Background/Purpose: JDM is a multisystem vasculopathic disease that primarily affects the skin and muscles. Most tools for assessment of disease activity in JDM are lenghty, complex, and centered on physician’s evaluation. We aim to develop a composite disease activity score for JDM and provide preliminary evidence of its validity.

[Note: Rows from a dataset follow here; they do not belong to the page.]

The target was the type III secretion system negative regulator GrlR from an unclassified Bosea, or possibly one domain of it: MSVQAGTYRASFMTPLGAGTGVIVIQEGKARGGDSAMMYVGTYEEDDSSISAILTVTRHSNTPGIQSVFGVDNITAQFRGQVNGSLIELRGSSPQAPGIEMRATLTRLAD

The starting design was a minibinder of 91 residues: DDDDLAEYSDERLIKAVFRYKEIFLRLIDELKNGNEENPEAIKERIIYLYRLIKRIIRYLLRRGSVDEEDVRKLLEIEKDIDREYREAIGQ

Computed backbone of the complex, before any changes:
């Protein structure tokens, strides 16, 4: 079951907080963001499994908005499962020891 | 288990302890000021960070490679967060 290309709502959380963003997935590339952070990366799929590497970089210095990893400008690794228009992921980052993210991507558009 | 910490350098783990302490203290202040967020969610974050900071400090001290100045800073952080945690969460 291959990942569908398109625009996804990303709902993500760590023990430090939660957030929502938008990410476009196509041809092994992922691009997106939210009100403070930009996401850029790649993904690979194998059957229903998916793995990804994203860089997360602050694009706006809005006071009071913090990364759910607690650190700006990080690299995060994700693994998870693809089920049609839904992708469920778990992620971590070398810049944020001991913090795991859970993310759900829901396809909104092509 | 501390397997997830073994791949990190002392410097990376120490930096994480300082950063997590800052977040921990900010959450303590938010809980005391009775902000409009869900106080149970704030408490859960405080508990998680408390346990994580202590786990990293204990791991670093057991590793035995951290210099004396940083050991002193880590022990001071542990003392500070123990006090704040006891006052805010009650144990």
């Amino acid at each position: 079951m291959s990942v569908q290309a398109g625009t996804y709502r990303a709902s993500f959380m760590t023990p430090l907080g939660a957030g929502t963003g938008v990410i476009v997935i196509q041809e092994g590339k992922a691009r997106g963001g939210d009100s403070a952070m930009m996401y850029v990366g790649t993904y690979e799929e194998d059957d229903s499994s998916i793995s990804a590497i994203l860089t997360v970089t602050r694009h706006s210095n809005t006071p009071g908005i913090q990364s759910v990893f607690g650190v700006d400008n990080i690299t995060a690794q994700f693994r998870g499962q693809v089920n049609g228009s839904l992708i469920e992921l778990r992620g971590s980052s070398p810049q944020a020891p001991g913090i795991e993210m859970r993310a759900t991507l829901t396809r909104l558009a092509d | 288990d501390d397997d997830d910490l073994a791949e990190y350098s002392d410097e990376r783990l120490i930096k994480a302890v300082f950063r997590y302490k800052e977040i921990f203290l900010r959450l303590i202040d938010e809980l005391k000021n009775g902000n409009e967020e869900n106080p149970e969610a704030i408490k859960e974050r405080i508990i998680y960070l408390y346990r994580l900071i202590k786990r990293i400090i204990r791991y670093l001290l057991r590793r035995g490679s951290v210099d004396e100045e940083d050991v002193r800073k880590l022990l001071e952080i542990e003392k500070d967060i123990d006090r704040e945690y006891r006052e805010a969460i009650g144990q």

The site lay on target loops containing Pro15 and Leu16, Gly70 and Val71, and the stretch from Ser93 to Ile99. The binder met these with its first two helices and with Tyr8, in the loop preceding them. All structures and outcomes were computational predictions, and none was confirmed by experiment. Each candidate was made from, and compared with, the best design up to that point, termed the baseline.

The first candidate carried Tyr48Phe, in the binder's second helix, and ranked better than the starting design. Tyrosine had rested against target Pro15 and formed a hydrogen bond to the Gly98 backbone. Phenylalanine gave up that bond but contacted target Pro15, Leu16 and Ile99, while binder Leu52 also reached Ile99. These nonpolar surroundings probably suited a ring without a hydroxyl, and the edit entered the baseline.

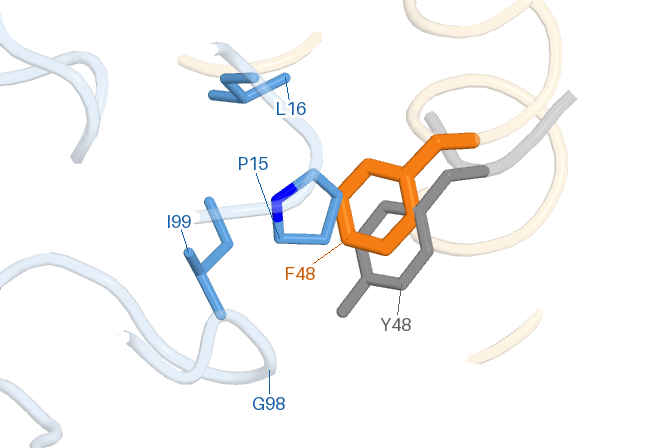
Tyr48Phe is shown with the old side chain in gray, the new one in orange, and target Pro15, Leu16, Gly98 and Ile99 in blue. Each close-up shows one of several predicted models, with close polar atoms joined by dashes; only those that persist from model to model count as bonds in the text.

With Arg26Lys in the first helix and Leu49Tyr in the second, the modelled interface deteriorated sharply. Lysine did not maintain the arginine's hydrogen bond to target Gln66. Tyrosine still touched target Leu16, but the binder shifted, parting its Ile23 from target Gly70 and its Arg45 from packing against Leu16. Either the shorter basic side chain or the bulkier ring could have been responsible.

Methods: A panel of experts devised the score, named Juvenile DermatoMyositis Activity Index (JDMAI), based on their clinical experience and a literature review. The JDMAI is composed of 4 clinical domains: 1) physician’s global assessment of overall disease activity on a 0-10 visual analog scale (VAS); 2) parent’s/child’s global assessment of child’s wellbeing on a 0-10 VAS; 3) muscle strength/endurance; 4) skin disease activity. Eight versions of the JDMAI were tested, which differed in the tools used to assess items 3 and 4. For item 3, two versions included the hybrid MMT/CMAS (hMC) with score in deciles (0-10), two the hMC with its original score (0-100), two the MMT-8 (0-80), and two the CMAS (0-52). For item 4, four versions included physician’s global rating of skin disease activity on a 0-10 VAS, and four included the cutaneous domain of the Disease Activity Score (DAS) (0-9). Validation was conducted on 275 patients included in a multinational dataset, evaluated at baseline and at 6, 12, and 24 months. Construct validity was assessed by calculating between-subject and within-subject correlations with JDM outcome measures not included in the JDMAI; internal consistency was assessed with Cronbach α and responsiveness to change with standardized response mean (SRM). Discriminant ability was determined in a different multinational dataset of 142 patients, by assessing the JDMAI score in patients rated in remission, low, moderate, or high disease activity by the attending physician.

Results: In between-subject exercise, all JDMAI versions showed strong (r>0.7) correlations with CHAQ (0.72-0.82), muscle VAS (0.77-0.87), muscle DAS (0.76-0.86) and total DAS (0.68-0.90), and moderate correlations (r=0.4-0.7) with pain VAS (0.50-0.57) and Myositis Damage Index (MDI) (0.51-0.60). Owing to the interrelatedness of longitudinal data from an individual patient, within-subject correlations were higher and were all strong (r=0.76-0.97). SRM was good (1.09-1.57) and was higher for JDMAI 1 and 2. Cronbach’s alpha was fair (0.70 and 0.69) for JDMAI 1 and 2, and poor for other JDMAI versions. All JDMAI versions discriminated strongly between patients in different disease activity states (Kruskal-Wallis test, p < 0.001).

Conclusion: Overall, the JDMAI1 and JDMAI2 revealed the best measurement properties in validation analyses. The JDMAI1 (score range: 0-40) may be preferred over the JDMAI2 as it weights equally its 4 components, whereas in the JDMAI2 (score range: 0-39) items 1 to 3 are scored on a 0-10 scale and skin disease on a 0-9 scale.